◆ **Entries supplied**
[Start of section]
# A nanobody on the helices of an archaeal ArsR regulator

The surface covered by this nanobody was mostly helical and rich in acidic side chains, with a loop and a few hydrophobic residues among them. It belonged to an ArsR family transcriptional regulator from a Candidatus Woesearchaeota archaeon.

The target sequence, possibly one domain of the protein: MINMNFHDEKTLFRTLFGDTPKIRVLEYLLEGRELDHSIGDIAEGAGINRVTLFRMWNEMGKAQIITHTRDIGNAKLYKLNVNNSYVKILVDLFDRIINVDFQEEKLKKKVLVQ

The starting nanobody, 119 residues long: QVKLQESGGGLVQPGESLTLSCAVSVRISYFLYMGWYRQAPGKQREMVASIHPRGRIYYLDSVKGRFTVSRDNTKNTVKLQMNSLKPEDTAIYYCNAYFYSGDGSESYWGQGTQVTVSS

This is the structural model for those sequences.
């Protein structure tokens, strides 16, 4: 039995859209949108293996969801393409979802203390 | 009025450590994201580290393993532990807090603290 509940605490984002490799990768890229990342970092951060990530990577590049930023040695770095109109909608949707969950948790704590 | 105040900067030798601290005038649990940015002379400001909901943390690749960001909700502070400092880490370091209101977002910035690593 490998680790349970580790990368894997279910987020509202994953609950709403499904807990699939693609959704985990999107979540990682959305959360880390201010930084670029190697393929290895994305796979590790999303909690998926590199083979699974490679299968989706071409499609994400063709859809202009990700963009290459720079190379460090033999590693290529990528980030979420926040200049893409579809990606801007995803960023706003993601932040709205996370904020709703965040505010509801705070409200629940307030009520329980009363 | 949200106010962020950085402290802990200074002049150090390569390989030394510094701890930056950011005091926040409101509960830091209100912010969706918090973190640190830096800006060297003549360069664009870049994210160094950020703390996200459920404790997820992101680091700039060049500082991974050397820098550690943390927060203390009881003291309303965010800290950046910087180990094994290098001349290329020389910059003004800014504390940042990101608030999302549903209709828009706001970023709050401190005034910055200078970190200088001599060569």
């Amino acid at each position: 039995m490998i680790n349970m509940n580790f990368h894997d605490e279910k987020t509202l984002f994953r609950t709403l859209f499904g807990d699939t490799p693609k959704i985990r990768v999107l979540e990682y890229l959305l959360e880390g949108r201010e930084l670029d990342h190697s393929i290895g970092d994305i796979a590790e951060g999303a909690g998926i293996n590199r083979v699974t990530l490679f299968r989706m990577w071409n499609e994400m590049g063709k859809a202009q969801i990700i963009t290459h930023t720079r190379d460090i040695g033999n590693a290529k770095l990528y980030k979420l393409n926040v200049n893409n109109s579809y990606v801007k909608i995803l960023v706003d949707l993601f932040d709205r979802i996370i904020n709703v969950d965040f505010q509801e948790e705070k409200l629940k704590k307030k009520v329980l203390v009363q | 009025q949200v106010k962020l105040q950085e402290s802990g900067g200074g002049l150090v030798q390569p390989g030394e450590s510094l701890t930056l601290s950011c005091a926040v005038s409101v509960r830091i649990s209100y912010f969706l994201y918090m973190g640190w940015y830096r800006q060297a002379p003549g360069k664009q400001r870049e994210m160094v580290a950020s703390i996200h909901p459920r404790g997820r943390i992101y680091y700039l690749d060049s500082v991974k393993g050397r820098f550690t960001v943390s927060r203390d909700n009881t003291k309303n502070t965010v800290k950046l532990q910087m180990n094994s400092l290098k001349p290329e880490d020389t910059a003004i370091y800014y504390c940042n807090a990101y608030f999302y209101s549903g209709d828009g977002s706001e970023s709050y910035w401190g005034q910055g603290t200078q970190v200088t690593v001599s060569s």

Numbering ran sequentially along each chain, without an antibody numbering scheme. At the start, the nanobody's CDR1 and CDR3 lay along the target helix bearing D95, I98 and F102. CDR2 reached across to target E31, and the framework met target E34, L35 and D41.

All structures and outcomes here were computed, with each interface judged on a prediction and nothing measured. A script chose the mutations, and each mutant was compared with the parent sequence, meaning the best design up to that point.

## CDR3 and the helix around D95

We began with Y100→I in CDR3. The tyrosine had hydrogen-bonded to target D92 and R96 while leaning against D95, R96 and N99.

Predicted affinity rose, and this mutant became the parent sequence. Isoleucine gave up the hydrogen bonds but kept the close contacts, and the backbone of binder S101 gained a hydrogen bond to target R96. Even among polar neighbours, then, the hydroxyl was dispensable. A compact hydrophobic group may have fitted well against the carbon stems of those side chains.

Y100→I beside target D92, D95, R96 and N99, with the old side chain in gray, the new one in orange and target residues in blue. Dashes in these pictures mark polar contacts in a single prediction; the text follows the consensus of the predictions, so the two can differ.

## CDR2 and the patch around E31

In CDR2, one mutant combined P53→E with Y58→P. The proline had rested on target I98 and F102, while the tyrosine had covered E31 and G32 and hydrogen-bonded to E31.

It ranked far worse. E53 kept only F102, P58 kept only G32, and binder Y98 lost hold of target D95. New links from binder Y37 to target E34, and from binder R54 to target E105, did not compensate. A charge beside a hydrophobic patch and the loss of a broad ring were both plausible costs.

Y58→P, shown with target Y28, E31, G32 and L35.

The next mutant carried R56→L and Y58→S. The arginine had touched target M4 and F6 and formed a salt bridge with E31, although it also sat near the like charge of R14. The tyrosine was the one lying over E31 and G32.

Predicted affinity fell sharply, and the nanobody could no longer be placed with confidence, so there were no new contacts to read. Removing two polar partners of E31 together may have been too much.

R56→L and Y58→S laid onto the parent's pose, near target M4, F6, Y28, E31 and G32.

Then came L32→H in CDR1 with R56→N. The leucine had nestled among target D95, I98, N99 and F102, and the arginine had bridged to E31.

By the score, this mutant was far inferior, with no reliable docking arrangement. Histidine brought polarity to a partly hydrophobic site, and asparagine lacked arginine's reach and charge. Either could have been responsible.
[End of section]
Output the listing in full. Leave every line unchanged.

# A nanobody on the helices of an archaeal ArsR regulator

The surface covered by this nanobody was mostly helical and rich in acidic side chains, with a loop and a few hydrophobic residues among them. It belonged to an ArsR family transcriptional regulator from a Candidatus Woesearchaeota archaeon.

The target sequence, possibly one domain of the protein: MINMNFHDEKTLFRTLFGDTPKIRVLEYLLEGRELDHSIGDIAEGAGINRVTLFRMWNEMGKAQIITHTRDIGNAKLYKLNVNNSYVKILVDLFDRIINVDFQEEKLKKKVLVQ

The starting nanobody, 119 residues long: QVKLQESGGGLVQPGESLTLSCAVSVRISYFLYMGWYRQAPGKQREMVASIHPRGRIYYLDSVKGRFTVSRDNTKNTVKLQMNSLKPEDTAIYYCNAYFYSGDGSESYWGQGTQVTVSS

This is the structural model for those sequences.
């Protein structure tokens, strides 16, 4: 039995859209949108293996969801393409979802203390 | 009025450590994201580290393993532990807090603290 509940605490984002490799990768890229990342970092951060990530990577590049930023040695770095109109909608949707969950948790704590 | 105040900067030798601290005038649990940015002379400001909901943390690749960001909700502070400092880490370091209101977002910035690593 490998680790349970580790990368894997279910987020509202994953609950709403499904807990699939693609959704985990999107979540990682959305959360880390201010930084670029190697393929290895994305796979590790999303909690998926590199083979699974490679299968989706071409499609994400063709859809202009990700963009290459720079190379460090033999590693290529990528980030979420926040200049893409579809990606801007995803960023706003993601932040709205996370904020709703965040505010509801705070409200629940307030009520329980009363 | 949200106010962020950085402290802990200074002049150090390569390989030394510094701890930056950011005091926040409101509960830091209100912010969706918090973190640190830096800006060297003549360069664009870049994210160094950020703390996200459920404790997820992101680091700039060049500082991974050397820098550690943390927060203390009881003291309303965010800290950046910087180990094994290098001349290329020389910059003004800014504390940042990101608030999302549903209709828009706001970023709050401190005034910055200078970190200088001599060569």
């Amino acid at each position: 039995m490998i680790n349970m509940n580790f990368h894997d605490e279910k987020t509202l984002f994953r609950t709403l859209f499904g807990d699939t490799p693609k959704i985990r990768v999107l979540e990682y890229l959305l959360e880390g949108r201010e930084l670029d990342h190697s393929i290895g970092d994305i796979a590790e951060g999303a909690g998926i293996n590199r083979v699974t990530l490679f299968r989706m990577w071409n499609e994400m590049g063709k859809a202009q969801i990700i963009t290459h930023t720079r190379d460090i040695g033999n590693a290529k770095l990528y980030k979420l393409n926040v200049n893409n109109s579809y990606v801007k909608i995803l960023v706003d949707l993601f932040d709205r979802i996370i904020n709703v969950d965040f505010q509801e948790e705070k409200l629940k704590k307030k009520v329980l203390v009363q | 009025q949200v106010k962020l105040q950085e402290s802990g900067g200074g002049l150090v030798q390569p390989g030394e450590s510094l701890t930056l601290s950011c005091a926040v005038s409101v509960r830091i649990s209100y912010f969706l994201y918090m973190g640190w940015y830096r800006q060297a002379p003549g360069k664009q400001r870049e994210m160094v580290a950020s703390i996200h909901p459920r404790g997820r943390i992101y680091y700039l690749d060049s500082v991974k393993g050397r820098f550690t960001v943390s927060r203390d909700n009881t003291k309303n502070t965010v800290k950046l532990q910087m180990n094994s400092l290098k001349p290329e880490d020389t910059a003004i370091y800014y504390c940042n807090a990101y608030f999302y209101s549903g209709d828009g977002s706001e970023s709050y910035w401190g005034q910055g603290t200078q970190v200088t690593v001599s060569s």

Numbering ran sequentially along each chain, without an antibody numbering scheme. At the start, the nanobody's CDR1 and CDR3 lay along the target helix bearing D95, I98 and F102. CDR2 reached across to target E31, and the framework met target E34, L35 and D41.

All structures and outcomes here were computed, with each interface judged on a prediction and nothing measured. A script chose the mutations, and each mutant was compared with the parent sequence, meaning the best design up to that point.

## CDR3 and the helix around D95

We began with Y100→I in CDR3. The tyrosine had hydrogen-bonded to target D92 and R96 while leaning against D95, R96 and N99.

Predicted affinity rose, and this mutant became the parent sequence. Isoleucine gave up the hydrogen bonds but kept the close contacts, and the backbone of binder S101 gained a hydrogen bond to target R96. Even among polar neighbours, then, the hydroxyl was dispensable. A compact hydrophobic group may have fitted well against the carbon stems of those side chains.

Y100→I beside target D92, D95, R96 and N99, with the old side chain in gray, the new one in orange and target residues in blue. Dashes in these pictures mark polar contacts in a single prediction; the text follows the consensus of the predictions, so the two can differ.

## CDR2 and the patch around E31

In CDR2, one mutant combined P53→E with Y58→P. The proline had rested on target I98 and F102, while the tyrosine had covered E31 and G32 and hydrogen-bonded to E31.

It ranked far worse. E53 kept only F102, P58 kept only G32, and binder Y98 lost hold of target D95. New links from binder Y37 to target E34, and from binder R54 to target E105, did not compensate. A charge beside a hydrophobic patch and the loss of a broad ring were both plausible costs.

Y58→P, shown with target Y28, E31, G32 and L35.

The next mutant carried R56→L and Y58→S. The arginine had touched target M4 and F6 and formed a salt bridge with E31, although it also sat near the like charge of R14. The tyrosine was the one lying over E31 and G32.

Predicted affinity fell sharply, and the nanobody could no longer be placed with confidence, so there were no new contacts to read. Removing two polar partners of E31 together may have been too much.

R56→L and Y58→S laid onto the parent's pose, near target M4, F6, Y28, E31 and G32.

Then came L32→H in CDR1 with R56→N. The leucine had nestled among target D95, I98, N99 and F102, and the arginine had bridged to E31.

By the score, this mutant was far inferior, with no reliable docking arrangement. Histidine brought polarity to a partly hydrophobic site, and asparagine lacked arginine's reach and charge. Either could have been responsible.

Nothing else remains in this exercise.